Она положила трубку на аппарат, поправила провод.
— Здравствуйте, Полина Олеговна.
Полина теребила ремешок сумки. Волосы, такие же как у Сони, были неаккуратно убраны в хвост.
— Марта. — Она неуклюже опустилась на колени. — Расскажи мне, что случилось. Умоляю тебя.
Девочка заплакала.
3
Зрительный контакт — это всё, что им было нужно. Они никогда и ничего не говорили вслух.
Слуга сказал ему: они скоро придут.
Оба были очень слабы. Тысяча лет в тисе лишила их сил. Девчонка дала немного, и всё это пришлось потратить на скогсру. Но он не жалел: он отомстил. Он специально не убил Веру. О, смерть была бы слишком легка. Теперь она вечность будет страдать внутри дерева, бессильная, без шансов и надежды выбраться. Её постигла его участь, и это было справедливо.

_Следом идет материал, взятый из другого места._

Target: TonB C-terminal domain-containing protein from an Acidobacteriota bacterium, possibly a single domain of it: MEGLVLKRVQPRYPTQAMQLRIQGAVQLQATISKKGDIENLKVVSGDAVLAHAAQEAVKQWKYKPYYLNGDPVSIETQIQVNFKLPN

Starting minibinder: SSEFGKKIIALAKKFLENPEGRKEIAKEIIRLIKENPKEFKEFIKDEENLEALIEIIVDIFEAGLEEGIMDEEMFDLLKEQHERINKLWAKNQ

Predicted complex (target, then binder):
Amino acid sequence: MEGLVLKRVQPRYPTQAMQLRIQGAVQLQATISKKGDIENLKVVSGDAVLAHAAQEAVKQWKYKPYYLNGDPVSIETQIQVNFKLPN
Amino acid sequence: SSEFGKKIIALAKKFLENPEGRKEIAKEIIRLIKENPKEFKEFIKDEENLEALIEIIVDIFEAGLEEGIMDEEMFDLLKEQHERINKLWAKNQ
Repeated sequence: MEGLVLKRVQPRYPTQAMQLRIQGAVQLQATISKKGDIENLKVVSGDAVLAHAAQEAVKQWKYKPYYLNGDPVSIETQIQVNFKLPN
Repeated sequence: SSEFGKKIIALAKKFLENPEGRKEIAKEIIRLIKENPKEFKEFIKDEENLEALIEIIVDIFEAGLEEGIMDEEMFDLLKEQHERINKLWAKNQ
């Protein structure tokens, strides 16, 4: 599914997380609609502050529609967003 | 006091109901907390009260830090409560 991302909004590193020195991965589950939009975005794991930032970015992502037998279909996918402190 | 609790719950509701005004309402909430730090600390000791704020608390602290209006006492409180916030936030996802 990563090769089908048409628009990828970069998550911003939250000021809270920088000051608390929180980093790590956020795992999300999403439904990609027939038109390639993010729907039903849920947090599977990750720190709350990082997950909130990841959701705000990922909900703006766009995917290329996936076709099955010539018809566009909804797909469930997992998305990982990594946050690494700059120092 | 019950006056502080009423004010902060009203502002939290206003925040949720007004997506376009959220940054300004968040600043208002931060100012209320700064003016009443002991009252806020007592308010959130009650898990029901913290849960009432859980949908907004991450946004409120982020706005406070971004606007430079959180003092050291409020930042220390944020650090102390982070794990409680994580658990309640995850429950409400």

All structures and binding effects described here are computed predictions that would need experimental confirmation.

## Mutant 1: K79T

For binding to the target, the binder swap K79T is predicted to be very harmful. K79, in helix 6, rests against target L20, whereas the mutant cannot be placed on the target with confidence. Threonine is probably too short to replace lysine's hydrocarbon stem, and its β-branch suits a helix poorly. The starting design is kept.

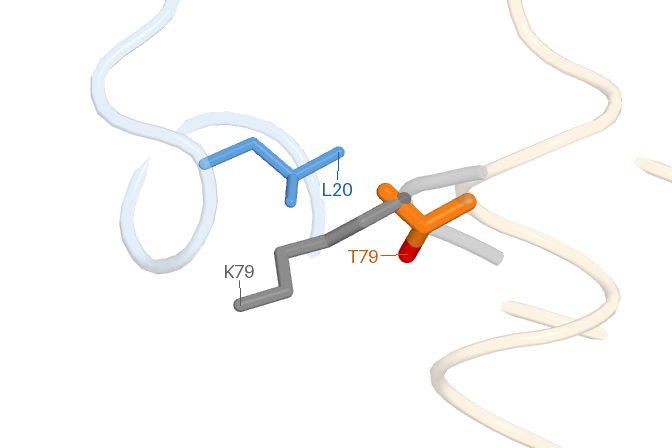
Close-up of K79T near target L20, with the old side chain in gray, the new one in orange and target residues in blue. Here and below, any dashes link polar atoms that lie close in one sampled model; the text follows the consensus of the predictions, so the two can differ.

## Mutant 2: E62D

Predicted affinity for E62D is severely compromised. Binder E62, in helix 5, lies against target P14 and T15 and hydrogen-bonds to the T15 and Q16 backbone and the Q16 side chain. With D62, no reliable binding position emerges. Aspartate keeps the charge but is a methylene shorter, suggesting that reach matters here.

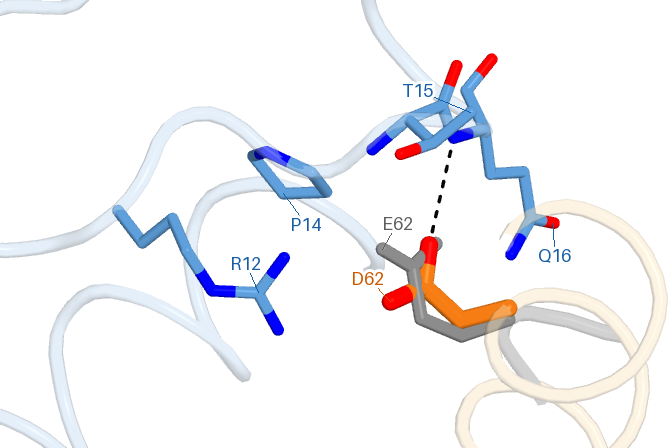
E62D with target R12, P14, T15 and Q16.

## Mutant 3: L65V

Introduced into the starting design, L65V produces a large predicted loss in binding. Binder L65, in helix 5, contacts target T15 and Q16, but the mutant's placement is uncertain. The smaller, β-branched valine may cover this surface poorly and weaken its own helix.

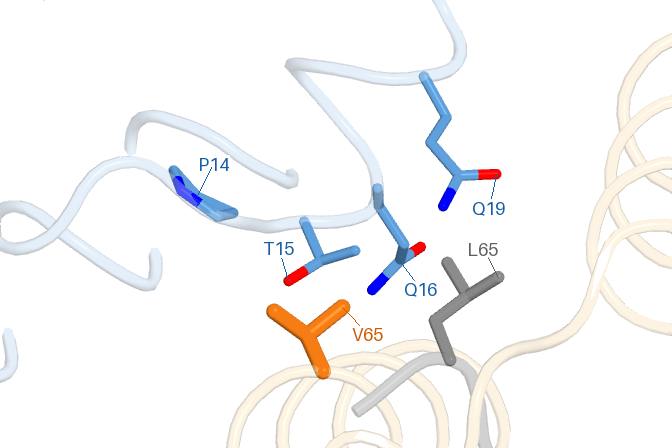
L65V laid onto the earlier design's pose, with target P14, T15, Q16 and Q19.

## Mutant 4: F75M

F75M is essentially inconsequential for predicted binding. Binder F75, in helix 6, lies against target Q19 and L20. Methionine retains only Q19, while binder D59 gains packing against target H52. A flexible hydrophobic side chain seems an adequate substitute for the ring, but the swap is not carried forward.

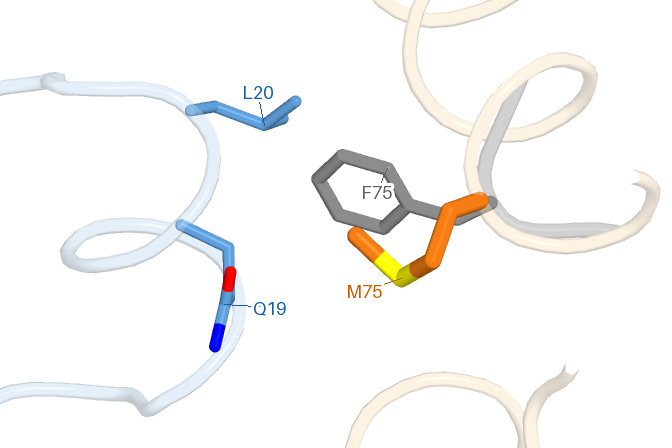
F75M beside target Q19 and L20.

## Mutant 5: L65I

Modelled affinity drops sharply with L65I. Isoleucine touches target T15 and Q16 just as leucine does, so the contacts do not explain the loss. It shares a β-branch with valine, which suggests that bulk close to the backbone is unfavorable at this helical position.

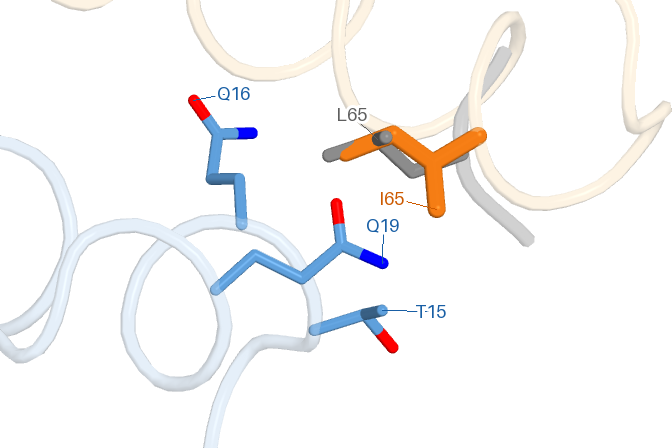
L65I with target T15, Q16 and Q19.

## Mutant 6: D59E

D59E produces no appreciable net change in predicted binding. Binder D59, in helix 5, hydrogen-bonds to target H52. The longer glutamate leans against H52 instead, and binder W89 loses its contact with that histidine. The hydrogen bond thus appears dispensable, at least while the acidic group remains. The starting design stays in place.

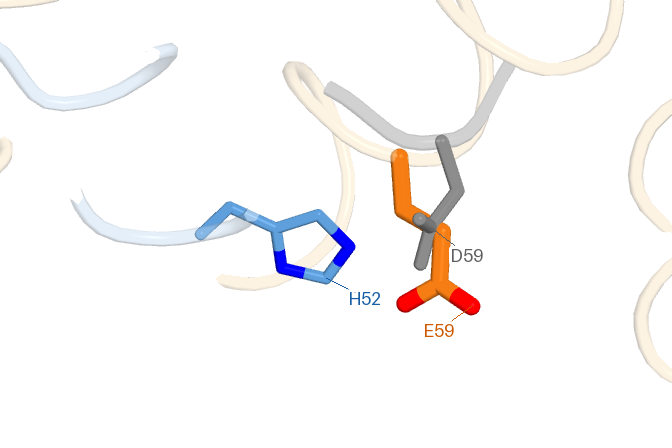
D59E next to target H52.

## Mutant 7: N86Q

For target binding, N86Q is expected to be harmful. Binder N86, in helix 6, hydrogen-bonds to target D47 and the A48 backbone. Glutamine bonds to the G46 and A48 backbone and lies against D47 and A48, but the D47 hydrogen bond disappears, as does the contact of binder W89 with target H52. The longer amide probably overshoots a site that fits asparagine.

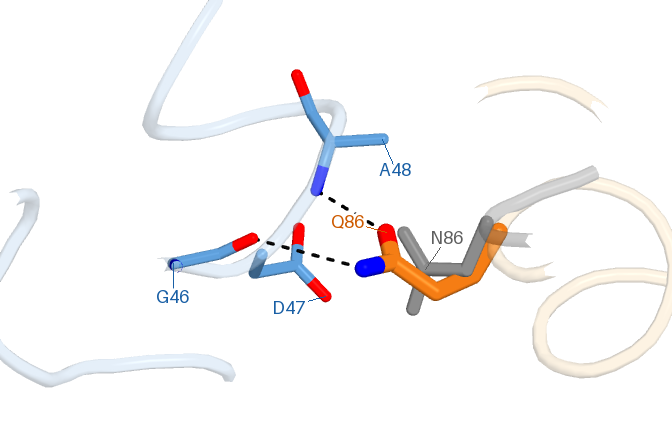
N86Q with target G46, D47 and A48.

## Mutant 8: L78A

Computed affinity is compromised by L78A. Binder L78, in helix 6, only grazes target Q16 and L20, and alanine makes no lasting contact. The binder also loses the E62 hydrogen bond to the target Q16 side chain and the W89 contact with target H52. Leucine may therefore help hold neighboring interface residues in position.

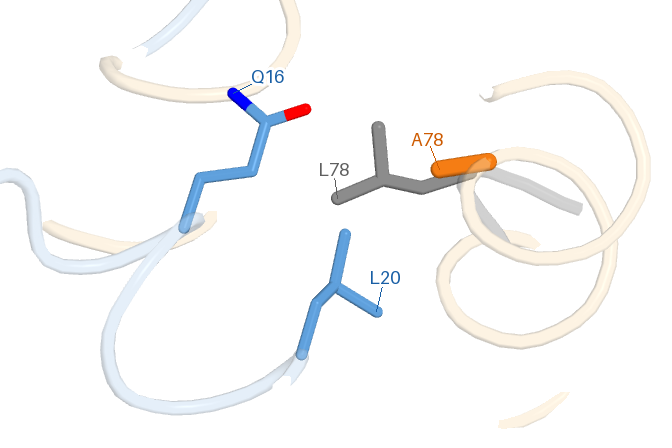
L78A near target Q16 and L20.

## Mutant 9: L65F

Так думал он, лёжа на земле, закутавшись в кофту девчонки. Целую ночь и целый день проскитались они по лесу, питаясь животными. Под вечер запах привёл их в лагерь. Тут были дети. Много детей. Конечно, он понимал, что побег их уже обнаружен и за ними началась охота. Находиться в лагере было опасно, очень опасно. Но ему нужна была еда. Много еды.
Он прятался в кустах и ждал.
Наконец он услышал голоса: люди шли, и их было много. Каких-то он уже знал, как называют: садовник, тренер. Какие-то были новые. Он пополз за ними. Мужчины что- то говорили, иногда смеялись. Кто-то из них поджёг палочку, втягивал в себя дым. Некоторые несли большие ёмкости с вещами.
Он ждал. Он не мог напасть на толпу.
Стемнело, когда все ушли и остался один. Задумчиво стоял человек на дороге, а потом шагнул к кустам.
Он быстро оглянулся — в здании позади него зияла темнота открытой двери. Оттуда несло сыростью и гнилью. Слуга сказал: ступеньки ведут вниз и там никого нет. Подвал.
Напали они молниеносно. Ноги человека подогнулись, от боли тот потерял сознание, не успев вскрикнуть. Он стащил человека по лестнице вниз. Голова человека стучала о каждую ступеньку. Слуга наверху закрыл дверь, а потом спустился к нему.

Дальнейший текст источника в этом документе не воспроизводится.